▶ **What you should do**
Among the lines below, return each one that contains the word "gray".

[[ Record set open ]]

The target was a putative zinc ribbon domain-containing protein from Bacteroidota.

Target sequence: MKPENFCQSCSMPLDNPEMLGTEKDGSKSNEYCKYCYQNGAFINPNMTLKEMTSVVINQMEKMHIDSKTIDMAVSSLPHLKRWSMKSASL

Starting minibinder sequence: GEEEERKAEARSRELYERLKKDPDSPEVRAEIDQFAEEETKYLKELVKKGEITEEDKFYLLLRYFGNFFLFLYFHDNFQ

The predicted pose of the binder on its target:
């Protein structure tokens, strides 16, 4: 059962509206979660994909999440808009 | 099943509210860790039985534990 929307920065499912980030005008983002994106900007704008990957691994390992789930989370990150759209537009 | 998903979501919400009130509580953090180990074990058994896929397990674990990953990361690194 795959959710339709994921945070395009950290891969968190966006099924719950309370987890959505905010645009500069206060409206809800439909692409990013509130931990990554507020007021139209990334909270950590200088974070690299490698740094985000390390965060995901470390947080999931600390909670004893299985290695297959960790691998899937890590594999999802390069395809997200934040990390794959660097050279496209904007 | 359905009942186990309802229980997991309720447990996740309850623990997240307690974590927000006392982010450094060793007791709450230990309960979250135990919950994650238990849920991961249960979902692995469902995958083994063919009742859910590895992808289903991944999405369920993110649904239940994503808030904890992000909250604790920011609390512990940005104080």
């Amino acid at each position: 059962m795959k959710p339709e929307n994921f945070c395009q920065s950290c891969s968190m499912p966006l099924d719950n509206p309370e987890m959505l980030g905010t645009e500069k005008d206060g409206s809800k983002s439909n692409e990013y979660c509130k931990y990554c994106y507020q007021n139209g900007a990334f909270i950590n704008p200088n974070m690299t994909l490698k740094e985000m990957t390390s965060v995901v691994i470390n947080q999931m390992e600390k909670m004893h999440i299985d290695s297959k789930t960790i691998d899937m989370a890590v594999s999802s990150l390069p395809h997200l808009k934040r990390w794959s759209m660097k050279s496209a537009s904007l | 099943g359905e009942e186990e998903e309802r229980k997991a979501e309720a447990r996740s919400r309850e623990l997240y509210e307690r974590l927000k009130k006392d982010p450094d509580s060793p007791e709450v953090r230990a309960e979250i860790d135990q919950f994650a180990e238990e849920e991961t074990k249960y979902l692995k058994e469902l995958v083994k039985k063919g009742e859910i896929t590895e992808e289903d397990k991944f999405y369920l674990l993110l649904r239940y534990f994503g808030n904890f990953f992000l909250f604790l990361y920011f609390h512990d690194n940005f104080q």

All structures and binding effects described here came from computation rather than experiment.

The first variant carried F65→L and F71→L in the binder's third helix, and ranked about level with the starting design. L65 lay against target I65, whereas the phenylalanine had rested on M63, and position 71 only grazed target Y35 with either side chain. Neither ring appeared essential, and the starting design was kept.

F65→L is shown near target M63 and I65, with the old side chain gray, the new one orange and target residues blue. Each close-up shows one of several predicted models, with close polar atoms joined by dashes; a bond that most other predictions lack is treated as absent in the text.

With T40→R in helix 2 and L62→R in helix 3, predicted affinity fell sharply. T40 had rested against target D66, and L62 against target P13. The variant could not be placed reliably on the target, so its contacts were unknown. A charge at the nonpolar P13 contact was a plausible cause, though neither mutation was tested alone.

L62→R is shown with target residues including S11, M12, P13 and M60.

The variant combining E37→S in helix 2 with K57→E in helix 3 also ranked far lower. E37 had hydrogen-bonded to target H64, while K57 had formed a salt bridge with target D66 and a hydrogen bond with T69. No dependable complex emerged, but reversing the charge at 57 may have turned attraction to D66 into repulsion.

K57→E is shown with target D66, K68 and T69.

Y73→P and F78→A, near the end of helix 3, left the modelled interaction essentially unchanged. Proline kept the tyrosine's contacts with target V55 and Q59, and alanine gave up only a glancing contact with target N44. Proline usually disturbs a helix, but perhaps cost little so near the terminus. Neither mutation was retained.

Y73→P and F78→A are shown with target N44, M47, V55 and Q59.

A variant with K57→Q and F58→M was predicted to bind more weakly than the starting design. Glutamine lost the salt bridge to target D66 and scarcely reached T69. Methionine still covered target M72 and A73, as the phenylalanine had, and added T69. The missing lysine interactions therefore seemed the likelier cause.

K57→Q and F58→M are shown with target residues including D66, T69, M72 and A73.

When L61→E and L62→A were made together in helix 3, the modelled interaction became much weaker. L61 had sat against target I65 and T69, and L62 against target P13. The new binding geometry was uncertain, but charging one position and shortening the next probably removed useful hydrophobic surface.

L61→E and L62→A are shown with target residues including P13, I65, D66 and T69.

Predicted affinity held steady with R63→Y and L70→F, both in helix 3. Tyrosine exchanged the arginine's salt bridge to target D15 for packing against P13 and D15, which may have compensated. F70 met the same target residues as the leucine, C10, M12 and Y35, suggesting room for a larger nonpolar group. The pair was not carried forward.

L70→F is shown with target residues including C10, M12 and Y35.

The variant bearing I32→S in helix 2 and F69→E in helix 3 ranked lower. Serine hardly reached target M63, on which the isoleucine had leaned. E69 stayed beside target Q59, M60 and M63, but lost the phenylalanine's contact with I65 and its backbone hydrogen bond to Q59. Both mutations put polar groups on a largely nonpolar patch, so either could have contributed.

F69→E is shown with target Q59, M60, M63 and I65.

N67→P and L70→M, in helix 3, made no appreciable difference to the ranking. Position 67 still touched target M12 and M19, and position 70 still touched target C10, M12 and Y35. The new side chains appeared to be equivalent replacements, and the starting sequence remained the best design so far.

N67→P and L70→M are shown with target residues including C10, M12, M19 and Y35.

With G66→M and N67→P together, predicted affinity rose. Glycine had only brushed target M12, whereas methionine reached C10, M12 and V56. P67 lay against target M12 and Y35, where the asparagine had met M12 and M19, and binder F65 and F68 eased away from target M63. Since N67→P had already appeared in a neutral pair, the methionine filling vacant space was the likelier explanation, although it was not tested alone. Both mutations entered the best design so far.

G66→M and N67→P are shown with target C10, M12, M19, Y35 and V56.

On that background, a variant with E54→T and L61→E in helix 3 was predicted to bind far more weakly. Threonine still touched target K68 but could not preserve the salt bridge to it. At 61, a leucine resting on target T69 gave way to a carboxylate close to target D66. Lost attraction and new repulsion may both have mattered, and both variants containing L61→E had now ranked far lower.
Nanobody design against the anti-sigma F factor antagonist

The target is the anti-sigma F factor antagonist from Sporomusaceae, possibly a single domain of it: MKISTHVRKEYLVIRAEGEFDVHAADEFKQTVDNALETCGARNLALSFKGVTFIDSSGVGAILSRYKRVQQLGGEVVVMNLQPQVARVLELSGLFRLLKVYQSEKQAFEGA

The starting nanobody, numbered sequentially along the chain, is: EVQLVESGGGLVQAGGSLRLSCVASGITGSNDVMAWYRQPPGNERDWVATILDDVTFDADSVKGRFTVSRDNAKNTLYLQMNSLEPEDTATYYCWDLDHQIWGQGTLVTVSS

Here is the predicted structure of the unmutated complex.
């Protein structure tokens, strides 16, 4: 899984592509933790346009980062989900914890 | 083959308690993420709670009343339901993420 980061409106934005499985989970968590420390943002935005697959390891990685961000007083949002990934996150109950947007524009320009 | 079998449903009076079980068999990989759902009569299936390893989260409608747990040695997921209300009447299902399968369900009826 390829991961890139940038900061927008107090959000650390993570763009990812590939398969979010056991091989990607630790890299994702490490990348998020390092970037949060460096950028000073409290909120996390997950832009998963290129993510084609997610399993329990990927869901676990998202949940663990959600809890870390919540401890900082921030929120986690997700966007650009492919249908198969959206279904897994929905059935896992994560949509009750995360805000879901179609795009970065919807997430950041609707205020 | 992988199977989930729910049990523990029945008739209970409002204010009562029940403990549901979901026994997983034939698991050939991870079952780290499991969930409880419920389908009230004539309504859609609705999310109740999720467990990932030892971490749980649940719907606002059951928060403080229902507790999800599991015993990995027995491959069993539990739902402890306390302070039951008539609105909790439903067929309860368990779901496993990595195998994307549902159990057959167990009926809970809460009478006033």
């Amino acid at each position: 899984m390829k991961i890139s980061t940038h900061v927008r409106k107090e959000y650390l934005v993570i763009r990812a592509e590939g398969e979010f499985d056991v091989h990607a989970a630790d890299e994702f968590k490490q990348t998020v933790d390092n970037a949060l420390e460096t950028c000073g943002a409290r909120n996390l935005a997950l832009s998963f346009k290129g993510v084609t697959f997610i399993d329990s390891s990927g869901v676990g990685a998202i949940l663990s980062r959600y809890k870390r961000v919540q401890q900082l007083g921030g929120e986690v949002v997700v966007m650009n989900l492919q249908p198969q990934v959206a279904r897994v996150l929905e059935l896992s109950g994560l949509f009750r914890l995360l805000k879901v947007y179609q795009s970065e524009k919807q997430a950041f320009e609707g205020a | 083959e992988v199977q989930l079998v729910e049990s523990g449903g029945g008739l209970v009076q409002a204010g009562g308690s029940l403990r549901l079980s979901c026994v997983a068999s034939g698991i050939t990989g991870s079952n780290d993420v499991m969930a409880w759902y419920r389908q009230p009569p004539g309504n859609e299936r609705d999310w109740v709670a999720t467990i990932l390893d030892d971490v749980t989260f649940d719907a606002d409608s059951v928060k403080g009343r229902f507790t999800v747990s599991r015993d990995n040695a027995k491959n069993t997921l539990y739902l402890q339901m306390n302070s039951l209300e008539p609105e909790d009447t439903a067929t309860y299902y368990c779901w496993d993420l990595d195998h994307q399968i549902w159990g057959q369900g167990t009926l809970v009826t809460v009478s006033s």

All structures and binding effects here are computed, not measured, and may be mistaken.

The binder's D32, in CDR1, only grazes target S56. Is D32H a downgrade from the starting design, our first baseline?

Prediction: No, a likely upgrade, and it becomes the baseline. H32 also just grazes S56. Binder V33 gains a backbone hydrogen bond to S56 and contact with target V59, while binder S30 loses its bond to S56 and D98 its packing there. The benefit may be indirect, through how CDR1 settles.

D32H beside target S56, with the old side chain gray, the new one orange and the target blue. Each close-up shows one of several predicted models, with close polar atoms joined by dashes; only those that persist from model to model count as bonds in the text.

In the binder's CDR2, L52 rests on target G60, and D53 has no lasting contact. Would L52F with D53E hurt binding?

[[ Record set closed ]]

▶ **Solution to this problem**
F65→L is shown near target M63 and I65, with the old side chain gray, the new one orange and target residues blue. Each close-up shows one of several predicted models, with close polar atoms joined by dashes; a bond that most other predictions lack is treated as absent in the text.
D32H beside target S56, with the old side chain gray, the new one orange and the target blue. Each close-up shows one of several predicted models, with close polar atoms joined by dashes; only those that persist from model to model count as bonds in the text.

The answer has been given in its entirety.